● **PROBLEM TO WORK ON**: Take each line from the material below that includes the string "EVQLVESGGRLVRTGGSLRLSCAASGDIVSKVPMGWFRQAPGKEREVVAEITRIKSLPWHADFVKGRFTISRDNAKNTVYLQMNSLKPEDTAVYYCAADGGSQEEGEYDHWGQGTQVTVSS" and copy it.

● **DATA SECTION**:

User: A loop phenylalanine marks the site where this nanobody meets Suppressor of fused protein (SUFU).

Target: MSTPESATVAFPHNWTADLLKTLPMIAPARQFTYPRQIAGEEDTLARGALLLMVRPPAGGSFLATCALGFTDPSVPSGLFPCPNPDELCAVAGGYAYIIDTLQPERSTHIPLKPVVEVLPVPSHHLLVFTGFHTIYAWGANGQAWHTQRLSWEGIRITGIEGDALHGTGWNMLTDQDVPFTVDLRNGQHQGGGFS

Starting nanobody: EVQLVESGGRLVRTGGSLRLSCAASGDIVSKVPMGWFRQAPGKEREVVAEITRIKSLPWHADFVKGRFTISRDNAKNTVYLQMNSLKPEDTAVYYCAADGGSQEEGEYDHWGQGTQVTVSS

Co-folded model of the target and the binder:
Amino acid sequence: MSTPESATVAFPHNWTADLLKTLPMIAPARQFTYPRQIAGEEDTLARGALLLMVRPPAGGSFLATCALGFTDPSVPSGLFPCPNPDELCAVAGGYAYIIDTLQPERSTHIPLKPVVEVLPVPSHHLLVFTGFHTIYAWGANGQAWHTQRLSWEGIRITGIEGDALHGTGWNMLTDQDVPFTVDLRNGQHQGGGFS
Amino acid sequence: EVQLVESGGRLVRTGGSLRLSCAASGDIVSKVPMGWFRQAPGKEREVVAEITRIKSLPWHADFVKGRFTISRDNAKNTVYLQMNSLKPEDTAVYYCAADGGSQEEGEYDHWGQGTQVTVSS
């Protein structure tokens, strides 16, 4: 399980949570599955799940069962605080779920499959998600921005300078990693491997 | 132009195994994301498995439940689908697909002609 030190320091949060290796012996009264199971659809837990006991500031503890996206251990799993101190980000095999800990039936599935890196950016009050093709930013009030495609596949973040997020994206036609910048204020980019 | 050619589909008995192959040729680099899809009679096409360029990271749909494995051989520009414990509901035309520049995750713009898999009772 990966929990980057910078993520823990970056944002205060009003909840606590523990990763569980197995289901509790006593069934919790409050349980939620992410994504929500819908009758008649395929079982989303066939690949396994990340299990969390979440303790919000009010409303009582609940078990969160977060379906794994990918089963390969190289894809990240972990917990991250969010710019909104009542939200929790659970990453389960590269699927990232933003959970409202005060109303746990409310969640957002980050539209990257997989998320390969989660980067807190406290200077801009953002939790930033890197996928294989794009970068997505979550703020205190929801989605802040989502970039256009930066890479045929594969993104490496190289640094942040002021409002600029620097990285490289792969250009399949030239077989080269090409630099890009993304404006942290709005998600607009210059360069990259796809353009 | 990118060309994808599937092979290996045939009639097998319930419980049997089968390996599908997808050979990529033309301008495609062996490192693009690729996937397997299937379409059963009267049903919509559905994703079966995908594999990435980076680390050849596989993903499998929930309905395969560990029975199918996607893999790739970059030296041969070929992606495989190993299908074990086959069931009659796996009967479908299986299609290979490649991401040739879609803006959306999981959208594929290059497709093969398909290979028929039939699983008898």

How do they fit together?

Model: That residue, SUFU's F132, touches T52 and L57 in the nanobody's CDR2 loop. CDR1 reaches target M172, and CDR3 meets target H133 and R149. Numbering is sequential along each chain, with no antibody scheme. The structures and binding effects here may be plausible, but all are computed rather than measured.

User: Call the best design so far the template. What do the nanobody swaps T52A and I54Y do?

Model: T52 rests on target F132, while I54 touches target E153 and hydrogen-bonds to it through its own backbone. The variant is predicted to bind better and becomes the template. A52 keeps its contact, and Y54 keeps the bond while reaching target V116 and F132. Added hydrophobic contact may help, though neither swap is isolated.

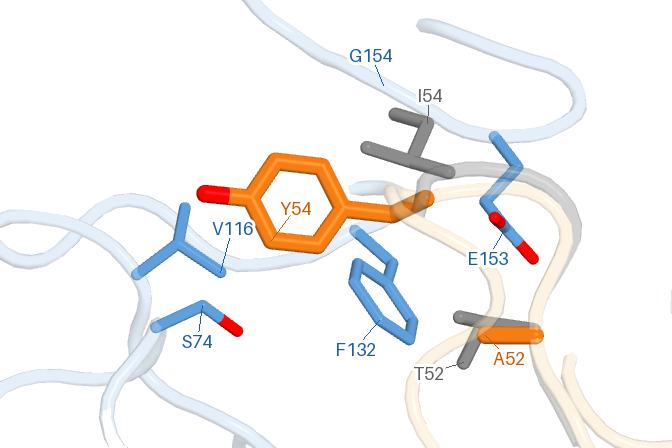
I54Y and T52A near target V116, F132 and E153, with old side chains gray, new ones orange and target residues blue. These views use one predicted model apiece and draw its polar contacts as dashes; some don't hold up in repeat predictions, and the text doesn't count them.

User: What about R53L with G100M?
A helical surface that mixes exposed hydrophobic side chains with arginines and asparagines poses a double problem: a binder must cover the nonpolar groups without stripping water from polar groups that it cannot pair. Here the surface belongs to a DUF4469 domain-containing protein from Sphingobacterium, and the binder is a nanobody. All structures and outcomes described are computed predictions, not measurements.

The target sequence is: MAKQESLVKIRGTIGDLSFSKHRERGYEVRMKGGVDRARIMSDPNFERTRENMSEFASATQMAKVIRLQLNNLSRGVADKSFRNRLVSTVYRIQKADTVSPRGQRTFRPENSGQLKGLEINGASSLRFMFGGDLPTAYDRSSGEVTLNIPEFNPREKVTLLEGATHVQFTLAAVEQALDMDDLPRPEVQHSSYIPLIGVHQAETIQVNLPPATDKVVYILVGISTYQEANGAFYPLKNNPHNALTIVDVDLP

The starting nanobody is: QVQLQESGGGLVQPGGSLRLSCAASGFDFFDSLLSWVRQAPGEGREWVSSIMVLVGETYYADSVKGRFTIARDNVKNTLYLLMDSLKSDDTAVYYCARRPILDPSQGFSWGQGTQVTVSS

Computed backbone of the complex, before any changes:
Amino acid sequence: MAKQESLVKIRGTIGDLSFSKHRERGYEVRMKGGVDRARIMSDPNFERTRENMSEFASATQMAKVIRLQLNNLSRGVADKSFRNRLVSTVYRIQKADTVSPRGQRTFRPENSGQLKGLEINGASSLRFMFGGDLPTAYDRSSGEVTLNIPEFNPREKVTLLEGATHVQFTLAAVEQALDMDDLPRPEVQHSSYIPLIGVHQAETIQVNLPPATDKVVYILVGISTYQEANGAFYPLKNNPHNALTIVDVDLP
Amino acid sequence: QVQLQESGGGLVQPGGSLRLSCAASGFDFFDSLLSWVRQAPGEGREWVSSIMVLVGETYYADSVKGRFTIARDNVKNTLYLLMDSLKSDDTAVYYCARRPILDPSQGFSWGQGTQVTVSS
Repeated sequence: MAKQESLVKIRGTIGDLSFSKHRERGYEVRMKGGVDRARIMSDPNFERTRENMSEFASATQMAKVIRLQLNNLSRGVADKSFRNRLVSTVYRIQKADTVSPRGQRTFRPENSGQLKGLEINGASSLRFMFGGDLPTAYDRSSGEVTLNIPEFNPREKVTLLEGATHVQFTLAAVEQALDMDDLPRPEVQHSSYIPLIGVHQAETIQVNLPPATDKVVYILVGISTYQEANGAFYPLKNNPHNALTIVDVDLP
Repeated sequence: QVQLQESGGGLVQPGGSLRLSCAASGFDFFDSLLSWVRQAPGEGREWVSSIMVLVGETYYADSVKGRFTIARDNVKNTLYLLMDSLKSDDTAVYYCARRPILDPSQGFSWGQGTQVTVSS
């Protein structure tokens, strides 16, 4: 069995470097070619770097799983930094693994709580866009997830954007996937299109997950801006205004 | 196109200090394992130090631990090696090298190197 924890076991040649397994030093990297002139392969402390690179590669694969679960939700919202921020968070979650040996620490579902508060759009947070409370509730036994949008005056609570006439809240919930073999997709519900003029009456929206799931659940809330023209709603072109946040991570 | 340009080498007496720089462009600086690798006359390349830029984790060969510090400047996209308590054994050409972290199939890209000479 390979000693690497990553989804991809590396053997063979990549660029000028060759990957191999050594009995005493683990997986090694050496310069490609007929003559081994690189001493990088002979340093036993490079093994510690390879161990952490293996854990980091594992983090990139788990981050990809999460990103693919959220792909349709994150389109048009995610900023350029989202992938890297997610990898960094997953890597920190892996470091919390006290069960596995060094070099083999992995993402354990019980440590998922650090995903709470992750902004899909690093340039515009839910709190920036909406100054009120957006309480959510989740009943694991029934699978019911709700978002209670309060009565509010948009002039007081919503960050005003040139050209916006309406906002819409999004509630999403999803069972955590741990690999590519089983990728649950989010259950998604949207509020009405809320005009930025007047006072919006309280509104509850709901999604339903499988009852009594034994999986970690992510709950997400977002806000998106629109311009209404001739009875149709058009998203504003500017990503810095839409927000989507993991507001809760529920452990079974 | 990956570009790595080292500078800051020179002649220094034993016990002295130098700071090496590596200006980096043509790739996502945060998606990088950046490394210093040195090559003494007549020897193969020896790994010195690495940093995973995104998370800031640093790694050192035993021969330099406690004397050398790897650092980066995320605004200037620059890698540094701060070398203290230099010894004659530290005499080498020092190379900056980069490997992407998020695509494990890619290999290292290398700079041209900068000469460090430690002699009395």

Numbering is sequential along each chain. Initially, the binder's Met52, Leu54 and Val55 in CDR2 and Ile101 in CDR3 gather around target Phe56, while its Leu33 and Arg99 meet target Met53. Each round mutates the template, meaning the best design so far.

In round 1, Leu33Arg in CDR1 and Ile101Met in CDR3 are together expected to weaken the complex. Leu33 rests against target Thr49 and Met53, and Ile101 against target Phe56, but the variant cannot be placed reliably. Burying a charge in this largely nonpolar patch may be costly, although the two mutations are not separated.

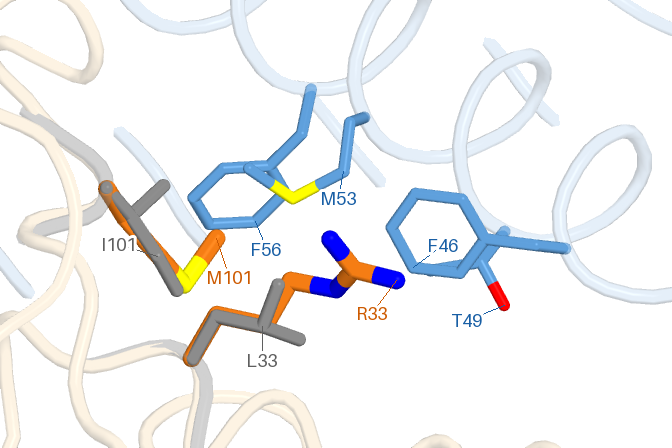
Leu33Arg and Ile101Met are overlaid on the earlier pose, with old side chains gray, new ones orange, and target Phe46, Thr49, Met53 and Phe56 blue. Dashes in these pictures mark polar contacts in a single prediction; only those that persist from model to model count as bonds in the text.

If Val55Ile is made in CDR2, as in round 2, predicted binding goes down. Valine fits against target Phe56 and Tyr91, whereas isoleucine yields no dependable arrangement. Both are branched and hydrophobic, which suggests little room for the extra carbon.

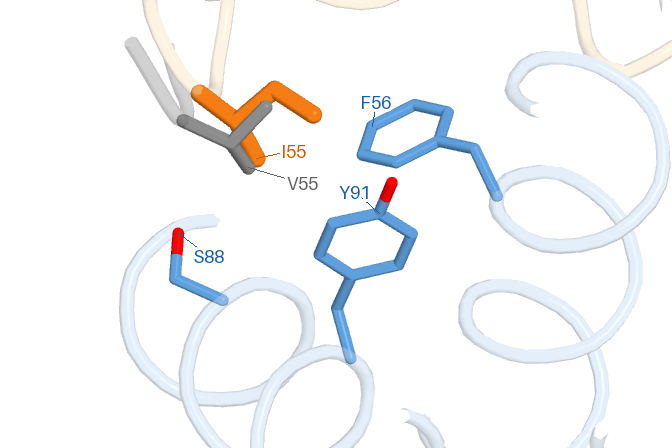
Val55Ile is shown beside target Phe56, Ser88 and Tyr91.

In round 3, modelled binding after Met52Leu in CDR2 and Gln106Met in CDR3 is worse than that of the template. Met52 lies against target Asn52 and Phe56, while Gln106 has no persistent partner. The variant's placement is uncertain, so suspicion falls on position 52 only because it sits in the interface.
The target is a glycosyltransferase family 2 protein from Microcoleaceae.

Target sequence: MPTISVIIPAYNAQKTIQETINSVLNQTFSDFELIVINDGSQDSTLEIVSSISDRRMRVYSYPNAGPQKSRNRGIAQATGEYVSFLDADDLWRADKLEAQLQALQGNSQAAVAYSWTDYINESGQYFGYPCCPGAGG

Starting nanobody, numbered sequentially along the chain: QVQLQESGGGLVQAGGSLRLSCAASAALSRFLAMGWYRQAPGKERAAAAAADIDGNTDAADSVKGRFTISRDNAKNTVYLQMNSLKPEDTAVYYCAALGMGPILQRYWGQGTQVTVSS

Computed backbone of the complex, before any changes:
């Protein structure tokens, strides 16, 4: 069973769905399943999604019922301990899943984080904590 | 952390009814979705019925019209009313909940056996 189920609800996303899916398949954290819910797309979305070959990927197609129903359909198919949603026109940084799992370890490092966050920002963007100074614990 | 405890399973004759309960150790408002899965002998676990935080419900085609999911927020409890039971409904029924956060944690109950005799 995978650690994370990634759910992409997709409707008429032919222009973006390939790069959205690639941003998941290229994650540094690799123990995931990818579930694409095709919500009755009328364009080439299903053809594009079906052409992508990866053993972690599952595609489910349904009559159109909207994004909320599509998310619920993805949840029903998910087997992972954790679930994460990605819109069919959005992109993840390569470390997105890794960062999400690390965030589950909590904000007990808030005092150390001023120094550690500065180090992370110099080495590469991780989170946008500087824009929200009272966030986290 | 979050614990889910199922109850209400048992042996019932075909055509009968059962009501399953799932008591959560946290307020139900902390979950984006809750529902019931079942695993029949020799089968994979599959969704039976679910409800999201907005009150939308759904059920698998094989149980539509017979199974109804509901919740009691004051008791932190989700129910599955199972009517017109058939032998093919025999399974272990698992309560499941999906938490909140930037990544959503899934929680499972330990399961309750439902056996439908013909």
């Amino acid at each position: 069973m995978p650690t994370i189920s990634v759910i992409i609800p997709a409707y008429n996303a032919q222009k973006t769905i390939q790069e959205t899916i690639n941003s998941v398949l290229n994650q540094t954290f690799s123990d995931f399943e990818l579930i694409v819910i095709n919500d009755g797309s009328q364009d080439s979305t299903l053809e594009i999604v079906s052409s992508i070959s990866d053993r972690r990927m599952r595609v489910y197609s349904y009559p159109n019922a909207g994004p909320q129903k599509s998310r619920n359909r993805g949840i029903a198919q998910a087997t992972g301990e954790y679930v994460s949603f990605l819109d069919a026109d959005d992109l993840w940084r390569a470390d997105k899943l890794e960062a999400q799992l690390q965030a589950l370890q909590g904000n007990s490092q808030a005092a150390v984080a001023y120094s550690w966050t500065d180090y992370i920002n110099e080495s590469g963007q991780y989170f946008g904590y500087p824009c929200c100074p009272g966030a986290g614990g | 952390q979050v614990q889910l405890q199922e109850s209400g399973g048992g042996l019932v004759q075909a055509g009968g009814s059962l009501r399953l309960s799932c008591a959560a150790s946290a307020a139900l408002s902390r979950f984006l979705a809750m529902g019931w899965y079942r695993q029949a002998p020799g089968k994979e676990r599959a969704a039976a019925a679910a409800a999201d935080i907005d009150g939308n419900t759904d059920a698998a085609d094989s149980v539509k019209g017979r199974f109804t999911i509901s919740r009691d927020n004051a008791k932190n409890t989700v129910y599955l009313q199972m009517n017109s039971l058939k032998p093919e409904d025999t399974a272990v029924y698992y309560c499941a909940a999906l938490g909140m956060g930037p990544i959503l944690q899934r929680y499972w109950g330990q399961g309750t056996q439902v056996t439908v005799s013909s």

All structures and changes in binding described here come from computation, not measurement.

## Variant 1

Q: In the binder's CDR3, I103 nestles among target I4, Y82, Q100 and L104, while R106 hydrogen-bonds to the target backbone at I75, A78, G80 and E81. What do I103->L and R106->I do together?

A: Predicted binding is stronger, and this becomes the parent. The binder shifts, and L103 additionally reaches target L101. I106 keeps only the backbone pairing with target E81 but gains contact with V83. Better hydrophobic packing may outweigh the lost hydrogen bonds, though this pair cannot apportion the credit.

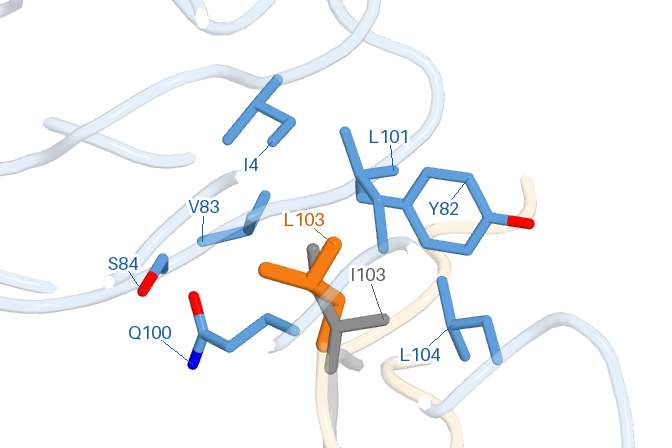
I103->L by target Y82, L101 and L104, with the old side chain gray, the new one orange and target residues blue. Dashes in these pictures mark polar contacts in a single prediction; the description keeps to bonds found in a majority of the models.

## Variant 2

● **ANSWER TO THIS EXERCISE**:
Starting nanobody: EVQLVESGGRLVRTGGSLRLSCAASGDIVSKVPMGWFRQAPGKEREVVAEITRIKSLPWHADFVKGRFTISRDNAKNTVYLQMNSLKPEDTAVYYCAADGGSQEEGEYDHWGQGTQVTVSS
Amino acid sequence: EVQLVESGGRLVRTGGSLRLSCAASGDIVSKVPMGWFRQAPGKEREVVAEITRIKSLPWHADFVKGRFTISRDNAKNTVYLQMNSLKPEDTAVYYCAADGGSQEEGEYDHWGQGTQVTVSS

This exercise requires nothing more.